Musk, who believes he has been unfairly targeted by short sellers, has made predictions that those betting against Tesla would be “burned,” the SEC said in its complaint.

For example, he tweeted in May, “Oh and uh short burn of the century comin soon. Flamethrowers should arrive just in time.” In a June tweet, he wrote that short sellers “have about three weeks before their short position explodes.”

A deal taking Tesla private would have been detrimental to short sellers, who stand to profit from a decline in the company’s shares. After Musk’s tweet, investors immediately began questioning whether Musk truly had secured funding.

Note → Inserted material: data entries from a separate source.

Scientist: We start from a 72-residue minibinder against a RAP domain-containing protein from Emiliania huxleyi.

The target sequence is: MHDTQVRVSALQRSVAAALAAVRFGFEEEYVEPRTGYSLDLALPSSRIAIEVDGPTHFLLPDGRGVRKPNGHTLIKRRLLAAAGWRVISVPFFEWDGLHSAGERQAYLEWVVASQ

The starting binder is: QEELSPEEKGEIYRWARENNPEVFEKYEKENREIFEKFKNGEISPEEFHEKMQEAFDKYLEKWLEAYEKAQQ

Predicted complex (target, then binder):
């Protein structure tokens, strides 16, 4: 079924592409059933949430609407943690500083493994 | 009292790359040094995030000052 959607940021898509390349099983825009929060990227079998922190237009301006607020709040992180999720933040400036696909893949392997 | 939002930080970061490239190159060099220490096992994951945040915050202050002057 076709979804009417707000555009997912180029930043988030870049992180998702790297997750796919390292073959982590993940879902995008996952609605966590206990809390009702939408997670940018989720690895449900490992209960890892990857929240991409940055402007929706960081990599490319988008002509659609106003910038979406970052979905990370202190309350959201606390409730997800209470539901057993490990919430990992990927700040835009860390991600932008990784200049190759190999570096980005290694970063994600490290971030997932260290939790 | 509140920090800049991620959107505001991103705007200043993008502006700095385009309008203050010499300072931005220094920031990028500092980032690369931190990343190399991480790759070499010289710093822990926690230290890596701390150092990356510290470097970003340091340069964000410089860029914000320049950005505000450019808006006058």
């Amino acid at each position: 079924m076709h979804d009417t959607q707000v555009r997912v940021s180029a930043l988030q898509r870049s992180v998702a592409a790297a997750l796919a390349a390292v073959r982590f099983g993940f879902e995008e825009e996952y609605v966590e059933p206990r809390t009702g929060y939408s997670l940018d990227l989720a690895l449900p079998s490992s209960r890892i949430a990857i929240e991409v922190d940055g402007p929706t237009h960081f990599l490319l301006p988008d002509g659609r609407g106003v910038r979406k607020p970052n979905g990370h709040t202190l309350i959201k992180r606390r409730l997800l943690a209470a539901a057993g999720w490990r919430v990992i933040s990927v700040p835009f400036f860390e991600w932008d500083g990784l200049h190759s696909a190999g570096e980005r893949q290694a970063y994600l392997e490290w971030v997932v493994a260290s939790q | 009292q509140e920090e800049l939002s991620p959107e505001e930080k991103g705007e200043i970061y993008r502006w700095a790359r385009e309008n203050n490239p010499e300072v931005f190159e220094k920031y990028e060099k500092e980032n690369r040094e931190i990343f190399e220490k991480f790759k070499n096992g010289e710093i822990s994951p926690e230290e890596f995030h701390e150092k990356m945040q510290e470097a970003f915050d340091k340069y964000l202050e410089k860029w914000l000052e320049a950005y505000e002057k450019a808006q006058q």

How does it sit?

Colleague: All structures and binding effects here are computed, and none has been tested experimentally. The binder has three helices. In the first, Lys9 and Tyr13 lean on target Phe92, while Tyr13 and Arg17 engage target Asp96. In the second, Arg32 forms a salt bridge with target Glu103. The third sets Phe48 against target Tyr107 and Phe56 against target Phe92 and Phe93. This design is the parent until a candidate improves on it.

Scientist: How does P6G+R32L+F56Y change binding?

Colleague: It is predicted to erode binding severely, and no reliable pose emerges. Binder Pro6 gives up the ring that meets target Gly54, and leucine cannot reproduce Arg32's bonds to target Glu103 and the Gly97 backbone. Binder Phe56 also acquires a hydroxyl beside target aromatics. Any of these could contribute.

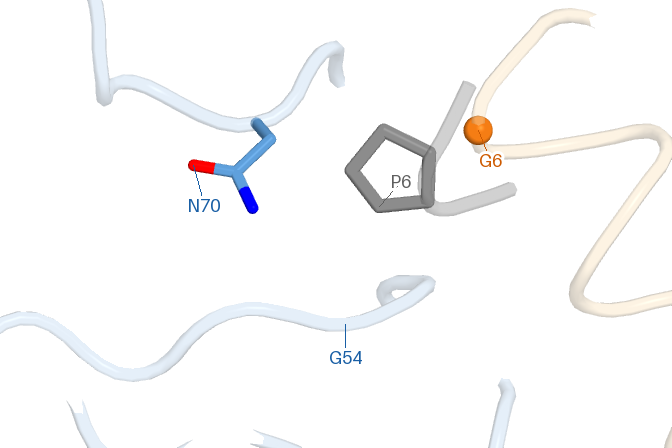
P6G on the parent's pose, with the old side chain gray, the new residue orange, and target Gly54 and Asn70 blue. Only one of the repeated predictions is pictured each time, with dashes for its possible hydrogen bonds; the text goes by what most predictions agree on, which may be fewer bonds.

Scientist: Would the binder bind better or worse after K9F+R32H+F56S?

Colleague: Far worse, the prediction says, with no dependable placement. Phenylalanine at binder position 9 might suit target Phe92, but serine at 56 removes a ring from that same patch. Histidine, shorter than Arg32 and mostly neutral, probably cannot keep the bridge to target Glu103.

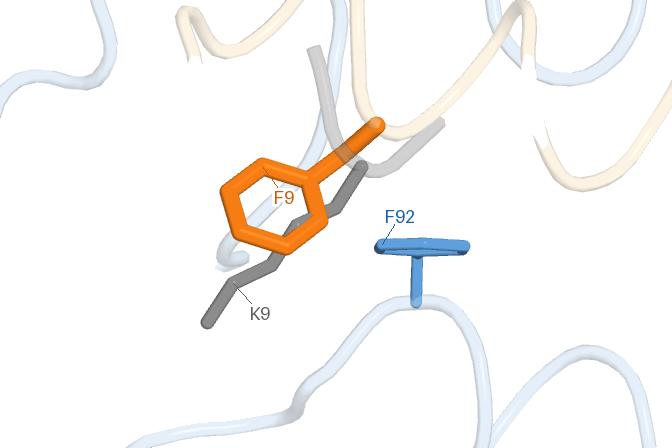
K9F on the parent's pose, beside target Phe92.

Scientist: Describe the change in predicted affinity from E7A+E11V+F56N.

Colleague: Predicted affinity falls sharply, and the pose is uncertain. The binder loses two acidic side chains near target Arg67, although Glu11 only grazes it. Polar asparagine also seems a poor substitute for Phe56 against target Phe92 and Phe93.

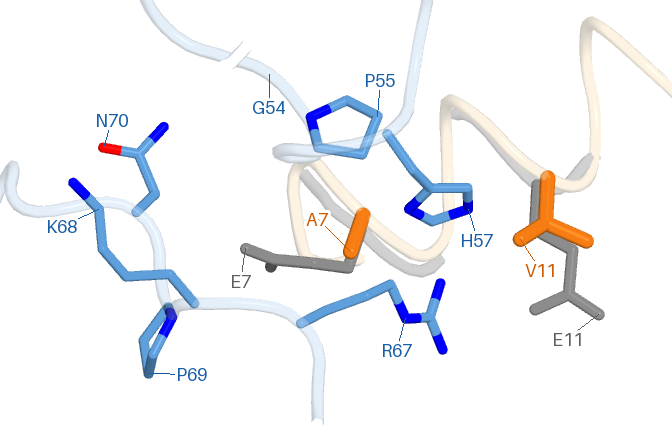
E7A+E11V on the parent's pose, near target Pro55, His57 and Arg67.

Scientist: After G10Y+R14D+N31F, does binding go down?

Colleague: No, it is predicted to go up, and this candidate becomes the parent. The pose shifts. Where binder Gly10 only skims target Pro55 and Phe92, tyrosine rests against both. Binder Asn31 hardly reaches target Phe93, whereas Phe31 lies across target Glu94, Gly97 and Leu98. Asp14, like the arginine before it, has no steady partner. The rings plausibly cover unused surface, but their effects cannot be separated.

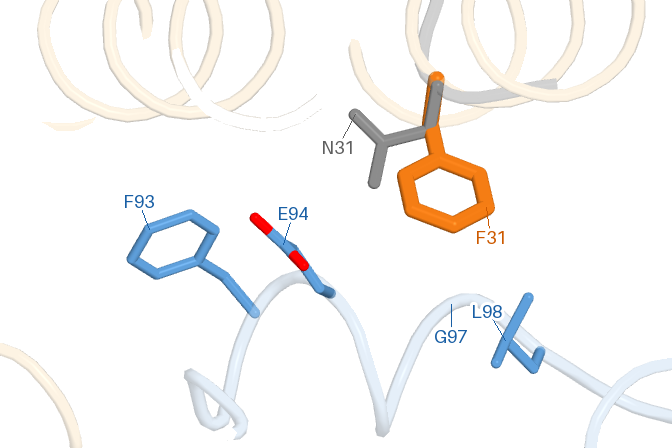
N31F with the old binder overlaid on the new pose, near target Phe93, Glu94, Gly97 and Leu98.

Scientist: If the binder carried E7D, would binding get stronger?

According to Musk, representatives from a sovereign investment fund had expressed a desire to take the car marker private during a meeting at Tesla’s factory in Fremont, California at the end of July, the SEC said. The meeting lasted about 30 minutes to 45 minutes, with Tesla’s CFO joining it about midway, according to the complaint.

While Musk assumed the sovereign fund was proposing a “standard” going-private transaction valuing the company’s shares at a 20 percent premium, such terms were never discussed, the SEC alleged.

Musk calculated that a 20 percent premium over Tesla’s closing share price would be $419, the SEC said. He then rounded the figure to $420 because he had recently learned of the number’s significance in marijuana culture and thought his girlfriend “would find it funny,” according to the complaint.

Musk, 47, founded Tesla in 2003 and has since served as chairman of the company’s board. He became CEO in 2008.